Abstract

The leakage of toluene from damaged tanks can threaten both workers and the environment; ergo, the effects and consequences of toluene leaks can be modeled and quantified to aid in emergency planning and response management. This study modeled the effects and consequences on various scenarios of toluene release via the ALOHA and PHAST programs: evaporation puddle formation, dispersion of toxic and flammable vapor clouds, the distribution of lethal concentrations, and the probability of death from a toluene leak from a height of 6 m of the tank wall. The outputs of the two modeling programs were analyzed and compared. The results showed that the maximum threat zone distances associated with high hazards of toxicity, flammability, and thermal radiation of toluene were respectively 736, 132, and 52 m in ALOHA and 1626, no result, and 239 m for PHAST from the accident point in the downwind. The highest probability of death was 92%, which occurred at a distance of 1 m in the cold seasons. The output values for the PHAST program were higher than those for ALOHA. The results also showed that the survival zone in which the probability of death was low could be determined from a distance of 51 m onwards.

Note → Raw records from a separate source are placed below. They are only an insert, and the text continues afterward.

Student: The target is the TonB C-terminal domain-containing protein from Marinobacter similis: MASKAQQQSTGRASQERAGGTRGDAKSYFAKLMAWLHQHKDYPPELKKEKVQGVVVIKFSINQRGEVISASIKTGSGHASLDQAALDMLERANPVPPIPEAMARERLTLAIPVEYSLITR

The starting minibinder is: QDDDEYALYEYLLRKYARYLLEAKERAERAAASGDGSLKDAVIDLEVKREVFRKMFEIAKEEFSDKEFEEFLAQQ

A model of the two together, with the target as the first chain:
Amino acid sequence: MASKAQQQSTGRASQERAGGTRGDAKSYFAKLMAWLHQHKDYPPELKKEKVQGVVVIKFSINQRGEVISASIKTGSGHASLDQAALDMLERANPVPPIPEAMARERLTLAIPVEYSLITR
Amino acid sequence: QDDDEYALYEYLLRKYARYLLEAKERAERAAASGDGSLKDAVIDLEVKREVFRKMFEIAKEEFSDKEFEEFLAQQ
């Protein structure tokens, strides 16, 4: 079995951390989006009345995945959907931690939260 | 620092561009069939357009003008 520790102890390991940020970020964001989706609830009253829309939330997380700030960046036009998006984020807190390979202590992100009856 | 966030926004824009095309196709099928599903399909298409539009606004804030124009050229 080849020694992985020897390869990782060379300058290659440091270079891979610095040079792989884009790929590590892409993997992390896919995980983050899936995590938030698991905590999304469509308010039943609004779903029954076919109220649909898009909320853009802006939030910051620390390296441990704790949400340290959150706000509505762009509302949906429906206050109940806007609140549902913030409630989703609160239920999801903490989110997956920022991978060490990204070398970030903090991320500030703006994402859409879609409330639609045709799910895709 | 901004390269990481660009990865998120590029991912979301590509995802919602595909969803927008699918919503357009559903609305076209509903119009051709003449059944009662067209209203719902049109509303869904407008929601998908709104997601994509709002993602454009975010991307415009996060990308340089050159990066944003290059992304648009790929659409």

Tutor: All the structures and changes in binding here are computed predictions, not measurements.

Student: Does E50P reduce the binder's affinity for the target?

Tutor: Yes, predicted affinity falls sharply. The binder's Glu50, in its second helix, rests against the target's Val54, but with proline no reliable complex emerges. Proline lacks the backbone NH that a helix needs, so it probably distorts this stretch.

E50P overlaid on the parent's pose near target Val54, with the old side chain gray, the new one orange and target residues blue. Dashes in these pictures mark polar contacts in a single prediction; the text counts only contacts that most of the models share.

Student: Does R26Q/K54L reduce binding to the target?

Although the assessment of the results indicated no matching between the results obtained by ALOHA and PHAST, the program outputs could still help decision-makers in emergency response planning and the allocation of medical and support services during emergencies.

Introduction
This section discusses the environmental and health hazards of toluene, a volatile organic compound. It highlights major industrial accidents related to chemical leaks and explains the importance of modeling tools like ALOHA and PHAST in emergency planning. The objective of the study is to model and compare the consequences of toluene leaks using these two tools.

Materials and Methods
The authors describe the parameters and inputs for modeling, including geographic location, atmospheric data, chemical and physical properties of toluene, and tank characteristics. They explain how effects (e.g., vapor cloud dispersion, fire behavior) and consequences (e.g., lethality, radiation exposure) are modeled using ALOHA and PHAST software. Equations and assumptions for modeling discharge, dispersion, and radiation are also detailed.

Results and Discussion
This section compares simulation outcomes between ALOHA and PHAST for both warm and cold seasons. It covers evaporation rates, vapor cloud dispersion, burn rates, thermal radiation, and probability of death. PHAST generally predicted greater hazard zones and higher lethality than ALOHA. Visual maps and graphs illustrate toxic and flammable zones, evaporation dynamics, and impact distances.

Conclusions
The paper concludes that both tools are useful for emergency planning, but their outputs vary significantly. PHAST produced more conservative (larger) threat zones than ALOHA. The models help define safety zones and support decision-making in hazardous material management. However, differences in modeling approaches suggest that results should be interpreted cautiously.